Несколько суток просидел он так на скамеечке у распахнутых шкафов, дыша, дыша и отравляясь этим воздухом, этим маминым мирком, в который когда-то отец его, опоясанный гранатами, в черном дождевике, вошел по ордеру ЧК на обыск.
В пестроте течений, в столкновении идей, в свободе фантазии и тревоге предчувствий глянула на Иннокентия с этих желтеющих страниц Россия Десятых годов, последнего предреволюционного десятилетия, которое Иннокентий в школе и в институте приучили считать самым позорным, самым бездарным во всей истории России – таким безнадежным, что не протяни большевики руку помощи – и Россия сама собой сгнила бы и развалилась.
Да оно и было слишком говорливо, это десятилетие, отчасти слишком самоуверенно, отчасти слишком немощно. Но какое разбрасывание стеблей! но какое расколосье мыслей!
Иннокентий понял, что был обокраден до сих пор.
А Дотнара пришла звать мужа на какой-то прикремлевский вечер.
Иннокентий посмотрел на нее бессмысленно, потом собрал лоб, вообразил себе это напыщенное сборище, где все будут друг с другом совершенно согласны, где все проворно встанут на ноги для первого тоста за товарища Сталина, а потом будут много есть и пить уже без товарища Сталина, а потом играть в карты глупо, глупо.
Из невнятной дали он вернулся к жене глазами – и попросил ее ехать одну. Дотнаре дико показалось, что живой жизни званого вечера можно предпочесть ковыряние в старых альбомах. Связанные со смутными, но никогда не умирающими воспоминаниями детства, все эти находки в шкафах много говорили душе Иннокентия и ничего – его жене.
Мать добилась своего: встав из гроба, она отняла сына у невестки.
Стронувшись раз, Иннокентий уже не мог остановиться. Если его обманули в одном – то, может, и еще в чем-нибудь? и еще?

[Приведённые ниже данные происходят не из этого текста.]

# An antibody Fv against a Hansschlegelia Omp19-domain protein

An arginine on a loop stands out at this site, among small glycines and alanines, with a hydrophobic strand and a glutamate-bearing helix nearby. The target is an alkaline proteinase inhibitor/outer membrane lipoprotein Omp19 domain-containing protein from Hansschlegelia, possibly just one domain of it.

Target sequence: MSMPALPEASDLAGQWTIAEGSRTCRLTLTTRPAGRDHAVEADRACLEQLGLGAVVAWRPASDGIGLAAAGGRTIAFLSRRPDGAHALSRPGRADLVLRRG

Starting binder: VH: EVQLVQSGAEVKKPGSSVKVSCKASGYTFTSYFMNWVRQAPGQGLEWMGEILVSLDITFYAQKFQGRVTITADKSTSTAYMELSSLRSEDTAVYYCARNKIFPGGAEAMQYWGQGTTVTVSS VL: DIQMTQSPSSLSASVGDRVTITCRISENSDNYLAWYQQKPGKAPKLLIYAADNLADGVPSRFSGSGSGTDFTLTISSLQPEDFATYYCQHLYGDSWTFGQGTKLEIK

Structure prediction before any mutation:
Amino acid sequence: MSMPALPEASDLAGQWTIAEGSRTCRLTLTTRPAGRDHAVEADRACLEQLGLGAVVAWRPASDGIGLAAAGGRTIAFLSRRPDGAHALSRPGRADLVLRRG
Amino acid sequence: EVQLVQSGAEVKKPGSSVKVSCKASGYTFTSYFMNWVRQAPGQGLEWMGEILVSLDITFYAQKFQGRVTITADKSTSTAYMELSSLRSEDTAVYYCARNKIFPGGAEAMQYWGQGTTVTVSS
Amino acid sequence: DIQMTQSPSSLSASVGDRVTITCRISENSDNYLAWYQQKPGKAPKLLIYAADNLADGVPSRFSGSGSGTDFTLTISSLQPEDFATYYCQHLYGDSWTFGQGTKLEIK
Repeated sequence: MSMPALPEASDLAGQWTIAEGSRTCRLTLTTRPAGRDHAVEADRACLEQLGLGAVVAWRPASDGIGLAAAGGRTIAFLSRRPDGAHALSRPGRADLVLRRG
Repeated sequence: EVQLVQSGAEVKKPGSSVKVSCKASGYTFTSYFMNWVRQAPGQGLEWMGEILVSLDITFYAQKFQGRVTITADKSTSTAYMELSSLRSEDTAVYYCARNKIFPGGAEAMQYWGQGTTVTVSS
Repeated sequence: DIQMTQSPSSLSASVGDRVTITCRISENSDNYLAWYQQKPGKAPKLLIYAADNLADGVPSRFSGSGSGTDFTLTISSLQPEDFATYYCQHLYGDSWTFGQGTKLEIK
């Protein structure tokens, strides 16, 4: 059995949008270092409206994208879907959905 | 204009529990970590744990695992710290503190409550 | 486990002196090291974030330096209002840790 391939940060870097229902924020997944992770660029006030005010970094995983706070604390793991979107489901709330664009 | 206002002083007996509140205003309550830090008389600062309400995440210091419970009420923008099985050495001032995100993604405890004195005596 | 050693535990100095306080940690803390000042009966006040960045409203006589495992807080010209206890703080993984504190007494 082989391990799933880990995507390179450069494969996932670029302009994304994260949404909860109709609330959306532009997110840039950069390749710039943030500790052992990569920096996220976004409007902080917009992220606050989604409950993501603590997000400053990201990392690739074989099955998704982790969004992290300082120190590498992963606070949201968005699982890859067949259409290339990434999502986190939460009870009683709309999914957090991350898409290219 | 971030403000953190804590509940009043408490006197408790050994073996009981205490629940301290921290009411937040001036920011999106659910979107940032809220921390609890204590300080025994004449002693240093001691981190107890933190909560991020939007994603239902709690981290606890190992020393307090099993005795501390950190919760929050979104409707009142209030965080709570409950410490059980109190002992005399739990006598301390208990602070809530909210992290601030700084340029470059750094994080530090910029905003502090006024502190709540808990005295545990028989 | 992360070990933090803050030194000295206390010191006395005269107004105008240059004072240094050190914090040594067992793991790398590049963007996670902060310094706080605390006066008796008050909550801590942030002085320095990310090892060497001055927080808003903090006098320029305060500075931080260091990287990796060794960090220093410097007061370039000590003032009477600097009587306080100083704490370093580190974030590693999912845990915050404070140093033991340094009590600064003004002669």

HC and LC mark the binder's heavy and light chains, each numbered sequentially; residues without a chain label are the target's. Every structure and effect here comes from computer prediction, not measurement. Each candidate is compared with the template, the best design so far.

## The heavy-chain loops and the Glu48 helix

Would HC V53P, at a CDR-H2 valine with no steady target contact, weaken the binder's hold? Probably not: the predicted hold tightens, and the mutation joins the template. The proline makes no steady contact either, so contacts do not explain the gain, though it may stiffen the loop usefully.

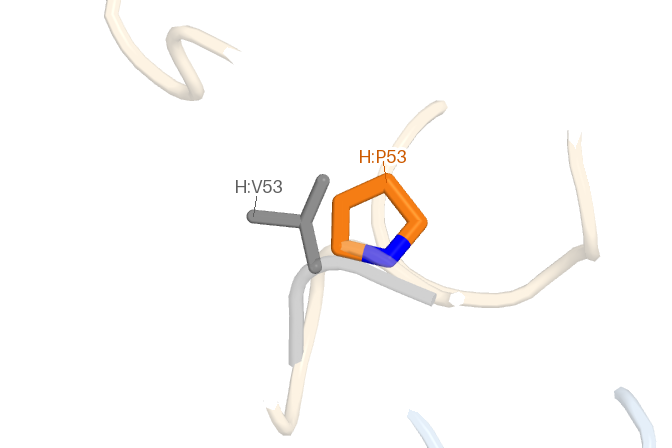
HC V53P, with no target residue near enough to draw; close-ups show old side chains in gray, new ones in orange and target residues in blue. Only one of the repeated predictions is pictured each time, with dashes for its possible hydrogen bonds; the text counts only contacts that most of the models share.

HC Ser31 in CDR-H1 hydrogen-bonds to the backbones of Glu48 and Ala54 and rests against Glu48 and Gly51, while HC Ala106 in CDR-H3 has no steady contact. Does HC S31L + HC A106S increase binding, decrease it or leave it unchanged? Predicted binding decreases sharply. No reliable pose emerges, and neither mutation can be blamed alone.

За последние годы разленившийся, отохотившийся учиться (легкость во французском, который вез его карьеру, он приобрел еще в младенчестве от матери), Иннокентий теперь набросился на чтение. Все пресыщенные и притупленные страсти заменились в нем одною: читать! читать!
Но оказалось, что и читать – это тоже умение, это не просто бегать глазами по строчкам. Иннокентий открыл, что он – дикарь, выросший в пещерах обществоведения, в шкурах классовой борьбы. Всем своим образованием он приучен был одним книгам верить, не проверяя, другие отвергать, не читая. Он с юности был огражден от книг не правильных, и читал только заведомо правильные, оттого укоренилась в нем привычка: верить каждому слову, вполне отдаваться на волю автора. Теперь же, читая авторов противоречащих, он долго не мог восстать, не мог не поддаваться сперва одному автору, потом другому, потом третьему. Трудней всего было научиться – отложивши книгу, размыслить самому.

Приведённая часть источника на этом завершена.